• TASK DIRECTIONS
Please repeat every record exactly, leaving out any pictures.
═════ RECORDS TO USE ═════
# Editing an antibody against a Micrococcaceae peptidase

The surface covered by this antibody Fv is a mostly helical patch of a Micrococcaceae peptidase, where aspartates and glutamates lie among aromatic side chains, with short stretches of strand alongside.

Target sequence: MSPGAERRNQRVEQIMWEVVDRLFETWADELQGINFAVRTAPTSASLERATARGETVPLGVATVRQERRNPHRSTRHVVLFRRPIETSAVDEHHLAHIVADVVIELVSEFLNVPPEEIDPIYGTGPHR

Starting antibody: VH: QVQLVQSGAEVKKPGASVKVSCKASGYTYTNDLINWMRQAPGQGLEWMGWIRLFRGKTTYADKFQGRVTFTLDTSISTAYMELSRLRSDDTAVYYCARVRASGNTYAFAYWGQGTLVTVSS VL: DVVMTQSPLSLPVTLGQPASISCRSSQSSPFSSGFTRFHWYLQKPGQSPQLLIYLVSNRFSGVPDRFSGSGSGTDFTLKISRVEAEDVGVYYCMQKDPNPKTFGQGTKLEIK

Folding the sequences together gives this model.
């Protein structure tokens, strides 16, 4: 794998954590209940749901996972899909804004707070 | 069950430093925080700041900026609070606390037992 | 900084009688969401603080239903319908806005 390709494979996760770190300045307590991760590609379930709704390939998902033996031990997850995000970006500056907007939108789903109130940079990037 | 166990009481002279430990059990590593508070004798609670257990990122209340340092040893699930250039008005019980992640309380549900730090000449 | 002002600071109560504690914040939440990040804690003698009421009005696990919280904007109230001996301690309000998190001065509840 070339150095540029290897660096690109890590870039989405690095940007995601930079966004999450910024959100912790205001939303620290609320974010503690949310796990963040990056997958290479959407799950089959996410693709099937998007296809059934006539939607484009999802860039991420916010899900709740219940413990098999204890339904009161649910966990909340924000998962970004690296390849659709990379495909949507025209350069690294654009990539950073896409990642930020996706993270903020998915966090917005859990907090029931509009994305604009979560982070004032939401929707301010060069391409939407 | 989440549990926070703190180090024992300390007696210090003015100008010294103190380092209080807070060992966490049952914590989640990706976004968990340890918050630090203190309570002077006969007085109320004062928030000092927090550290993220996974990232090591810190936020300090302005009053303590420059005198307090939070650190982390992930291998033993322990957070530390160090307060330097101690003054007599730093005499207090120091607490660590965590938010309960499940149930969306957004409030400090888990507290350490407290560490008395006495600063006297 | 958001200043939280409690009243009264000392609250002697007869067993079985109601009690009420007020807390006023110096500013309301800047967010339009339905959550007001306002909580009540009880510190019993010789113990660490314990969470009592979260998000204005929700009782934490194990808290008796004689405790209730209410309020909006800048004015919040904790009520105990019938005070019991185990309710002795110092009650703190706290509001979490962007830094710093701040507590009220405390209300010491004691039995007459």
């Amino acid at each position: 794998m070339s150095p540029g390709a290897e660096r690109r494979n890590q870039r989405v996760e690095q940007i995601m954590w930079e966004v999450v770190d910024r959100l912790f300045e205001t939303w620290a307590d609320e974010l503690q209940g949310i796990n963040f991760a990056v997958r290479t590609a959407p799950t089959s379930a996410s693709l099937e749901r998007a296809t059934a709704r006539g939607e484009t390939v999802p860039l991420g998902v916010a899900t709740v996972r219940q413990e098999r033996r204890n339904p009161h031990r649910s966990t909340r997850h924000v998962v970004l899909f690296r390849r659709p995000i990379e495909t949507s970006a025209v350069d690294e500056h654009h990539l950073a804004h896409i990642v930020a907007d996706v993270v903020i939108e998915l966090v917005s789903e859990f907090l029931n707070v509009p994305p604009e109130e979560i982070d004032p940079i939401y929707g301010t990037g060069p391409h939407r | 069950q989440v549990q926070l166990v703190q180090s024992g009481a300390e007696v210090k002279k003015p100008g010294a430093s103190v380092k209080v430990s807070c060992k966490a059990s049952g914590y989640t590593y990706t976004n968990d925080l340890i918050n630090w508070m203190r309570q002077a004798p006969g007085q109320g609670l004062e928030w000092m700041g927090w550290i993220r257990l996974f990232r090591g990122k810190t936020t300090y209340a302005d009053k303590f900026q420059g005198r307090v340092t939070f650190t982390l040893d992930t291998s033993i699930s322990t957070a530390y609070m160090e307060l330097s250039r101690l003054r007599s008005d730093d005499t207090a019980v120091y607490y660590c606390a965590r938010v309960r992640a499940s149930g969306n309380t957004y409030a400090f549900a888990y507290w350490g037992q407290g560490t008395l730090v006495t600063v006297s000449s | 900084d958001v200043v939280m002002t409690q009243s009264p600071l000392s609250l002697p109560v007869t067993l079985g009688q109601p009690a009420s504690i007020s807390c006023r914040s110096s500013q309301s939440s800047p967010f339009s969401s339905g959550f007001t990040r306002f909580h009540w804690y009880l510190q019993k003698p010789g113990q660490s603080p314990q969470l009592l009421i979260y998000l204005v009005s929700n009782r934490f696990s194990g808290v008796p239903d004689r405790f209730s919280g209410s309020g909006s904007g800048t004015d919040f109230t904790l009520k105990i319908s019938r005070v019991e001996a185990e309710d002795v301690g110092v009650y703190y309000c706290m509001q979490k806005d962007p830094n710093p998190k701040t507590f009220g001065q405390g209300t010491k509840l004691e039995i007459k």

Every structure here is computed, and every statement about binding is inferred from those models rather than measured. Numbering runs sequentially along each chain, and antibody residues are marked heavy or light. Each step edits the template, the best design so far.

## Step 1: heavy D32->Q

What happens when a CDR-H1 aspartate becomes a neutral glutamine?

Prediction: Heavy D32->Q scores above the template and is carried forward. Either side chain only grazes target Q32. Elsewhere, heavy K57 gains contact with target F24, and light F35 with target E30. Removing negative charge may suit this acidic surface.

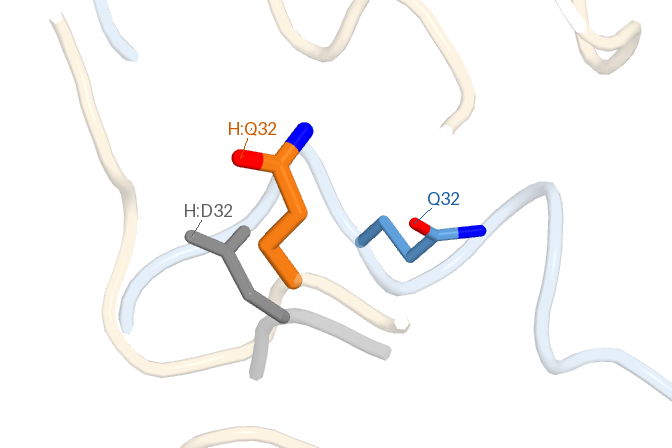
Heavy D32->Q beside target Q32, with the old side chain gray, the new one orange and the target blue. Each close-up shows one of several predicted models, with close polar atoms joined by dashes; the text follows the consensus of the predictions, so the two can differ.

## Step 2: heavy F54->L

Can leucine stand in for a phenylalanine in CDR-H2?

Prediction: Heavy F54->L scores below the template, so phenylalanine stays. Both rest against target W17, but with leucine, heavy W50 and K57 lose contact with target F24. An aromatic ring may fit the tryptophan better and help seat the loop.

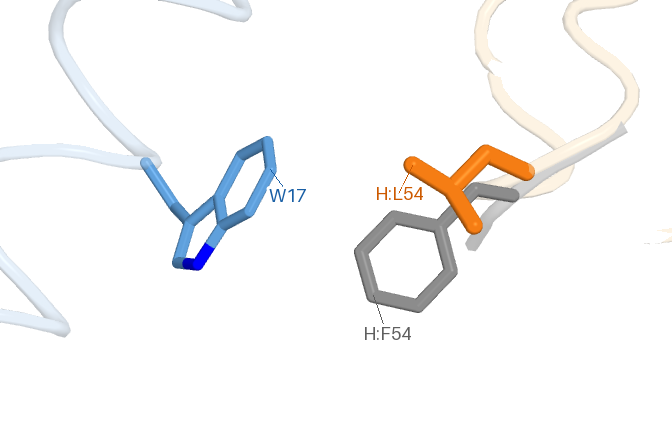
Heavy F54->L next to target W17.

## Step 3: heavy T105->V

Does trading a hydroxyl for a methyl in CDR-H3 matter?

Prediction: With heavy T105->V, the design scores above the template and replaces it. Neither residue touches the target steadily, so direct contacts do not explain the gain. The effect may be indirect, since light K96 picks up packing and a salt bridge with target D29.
═════
• EXERCISE SOLUTION
# Editing an antibody against a Micrococcaceae peptidase

The surface covered by this antibody Fv is a mostly helical patch of a Micrococcaceae peptidase, where aspartates and glutamates lie among aromatic side chains, with short stretches of strand alongside.

Target sequence: MSPGAERRNQRVEQIMWEVVDRLFETWADELQGINFAVRTAPTSASLERATARGETVPLGVATVRQERRNPHRSTRHVVLFRRPIETSAVDEHHLAHIVADVVIELVSEFLNVPPEEIDPIYGTGPHR

Starting antibody: VH: QVQLVQSGAEVKKPGASVKVSCKASGYTYTNDLINWMRQAPGQGLEWMGWIRLFRGKTTYADKFQGRVTFTLDTSISTAYMELSRLRSDDTAVYYCARVRASGNTYAFAYWGQGTLVTVSS VL: DVVMTQSPLSLPVTLGQPASISCRSSQSSPFSSGFTRFHWYLQKPGQSPQLLIYLVSNRFSGVPDRFSGSGSGTDFTLKISRVEAEDVGVYYCMQKDPNPKTFGQGTKLEIK

Folding the sequences together gives this model.
């Protein structure tokens, strides 16, 4: 794998954590209940749901996972899909804004707070 | 069950430093925080700041900026609070606390037992 | 900084009688969401603080239903319908806005 390709494979996760770190300045307590991760590609379930709704390939998902033996031990997850995000970006500056907007939108789903109130940079990037 | 166990009481002279430990059990590593508070004798609670257990990122209340340092040893699930250039008005019980992640309380549900730090000449 | 002002600071109560504690914040939440990040804690003698009421009005696990919280904007109230001996301690309000998190001065509840 070339150095540029290897660096690109890590870039989405690095940007995601930079966004999450910024959100912790205001939303620290609320974010503690949310796990963040990056997958290479959407799950089959996410693709099937998007296809059934006539939607484009999802860039991420916010899900709740219940413990098999204890339904009161649910966990909340924000998962970004690296390849659709990379495909949507025209350069690294654009990539950073896409990642930020996706993270903020998915966090917005859990907090029931509009994305604009979560982070004032939401929707301010060069391409939407 | 989440549990926070703190180090024992300390007696210090003015100008010294103190380092209080807070060992966490049952914590989640990706976004968990340890918050630090203190309570002077006969007085109320004062928030000092927090550290993220996974990232090591810190936020300090302005009053303590420059005198307090939070650190982390992930291998033993322990957070530390160090307060330097101690003054007599730093005499207090120091607490660590965590938010309960499940149930969306957004409030400090888990507290350490407290560490008395006495600063006297 | 958001200043939280409690009243009264000392609250002697007869067993079985109601009690009420007020807390006023110096500013309301800047967010339009339905959550007001306002909580009540009880510190019993010789113990660490314990969470009592979260998000204005929700009782934490194990808290008796004689405790209730209410309020909006800048004015919040904790009520105990019938005070019991185990309710002795110092009650703190706290509001979490962007830094710093701040507590009220405390209300010491004691039995007459």
């Amino acid at each position: 794998m070339s150095p540029g390709a290897e660096r690109r494979n890590q870039r989405v996760e690095q940007i995601m954590w930079e966004v999450v770190d910024r959100l912790f300045e205001t939303w620290a307590d609320e974010l503690q209940g949310i796990n963040f991760a990056v997958r290479t590609a959407p799950t089959s379930a996410s693709l099937e749901r998007a296809t059934a709704r006539g939607e484009t390939v999802p860039l991420g998902v916010a899900t709740v996972r219940q413990e098999r033996r204890n339904p009161h031990r649910s966990t909340r997850h924000v998962v970004l899909f690296r390849r659709p995000i990379e495909t949507s970006a025209v350069d690294e500056h654009h990539l950073a804004h896409i990642v930020a907007d996706v993270v903020i939108e998915l966090v917005s789903e859990f907090l029931n707070v509009p994305p604009e109130e979560i982070d004032p940079i939401y929707g301010t990037g060069p391409h939407r | 069950q989440v549990q926070l166990v703190q180090s024992g009481a300390e007696v210090k002279k003015p100008g010294a430093s103190v380092k209080v430990s807070c060992k966490a059990s049952g914590y989640t590593y990706t976004n968990d925080l340890i918050n630090w508070m203190r309570q002077a004798p006969g007085q109320g609670l004062e928030w000092m700041g927090w550290i993220r257990l996974f990232r090591g990122k810190t936020t300090y209340a302005d009053k303590f900026q420059g005198r307090v340092t939070f650190t982390l040893d992930t291998s033993i699930s322990t957070a530390y609070m160090e307060l330097s250039r101690l003054r007599s008005d730093d005499t207090a019980v120091y607490y660590c606390a965590r938010v309960r992640a499940s149930g969306n309380t957004y409030a400090f549900a888990y507290w350490g037992q407290g560490t008395l730090v006495t600063v006297s000449s | 900084d958001v200043v939280m002002t409690q009243s009264p600071l000392s609250l002697p109560v007869t067993l079985g009688q109601p009690a009420s504690i007020s807390c006023r914040s110096s500013q309301s939440s800047p967010f339009s969401s339905g959550f007001t990040r306002f909580h009540w804690y009880l510190q019993k003698p010789g113990q660490s603080p314990q969470l009592l009421i979260y998000l204005v009005s929700n009782r934490f696990s194990g808290v008796p239903d004689r405790f209730s919280g209410s309020g909006s904007g800048t004015d919040f109230t904790l009520k105990i319908s019938r005070v019991e001996a185990e309710d002795v301690g110092v009650y703190y309000c706290m509001q979490k806005d962007p830094n710093p998190k701040t507590f009220g001065q405390g209300t010491k509840l004691e039995i007459k």

Every structure here is computed, and every statement about binding is inferred from those models rather than measured. Numbering runs sequentially along each chain, and antibody residues are marked heavy or light. Each step edits the template, the best design so far.

## Step 1: heavy D32->Q

What happens when a CDR-H1 aspartate becomes a neutral glutamine?

Prediction: Heavy D32->Q scores above the template and is carried forward. Either side chain only grazes target Q32. Elsewhere, heavy K57 gains contact with target F24, and light F35 with target E30. Removing negative charge may suit this acidic surface.

Heavy D32->Q beside target Q32, with the old side chain gray, the new one orange and the target blue. Each close-up shows one of several predicted models, with close polar atoms joined by dashes; the text follows the consensus of the predictions, so the two can differ.

## Step 2: heavy F54->L

Can leucine stand in for a phenylalanine in CDR-H2?

Prediction: Heavy F54->L scores below the template, so phenylalanine stays. Both rest against target W17, but with leucine, heavy W50 and K57 lose contact with target F24. An aromatic ring may fit the tryptophan better and help seat the loop.

Heavy F54->L next to target W17.

## Step 3: heavy T105->V

Does trading a hydroxyl for a methyl in CDR-H3 matter?

Prediction: With heavy T105->V, the design scores above the template and replaces it. Neither residue touches the target steadily, so direct contacts do not explain the gain. The effect may be indirect, since light K96 picks up packing and a salt bridge with target D29.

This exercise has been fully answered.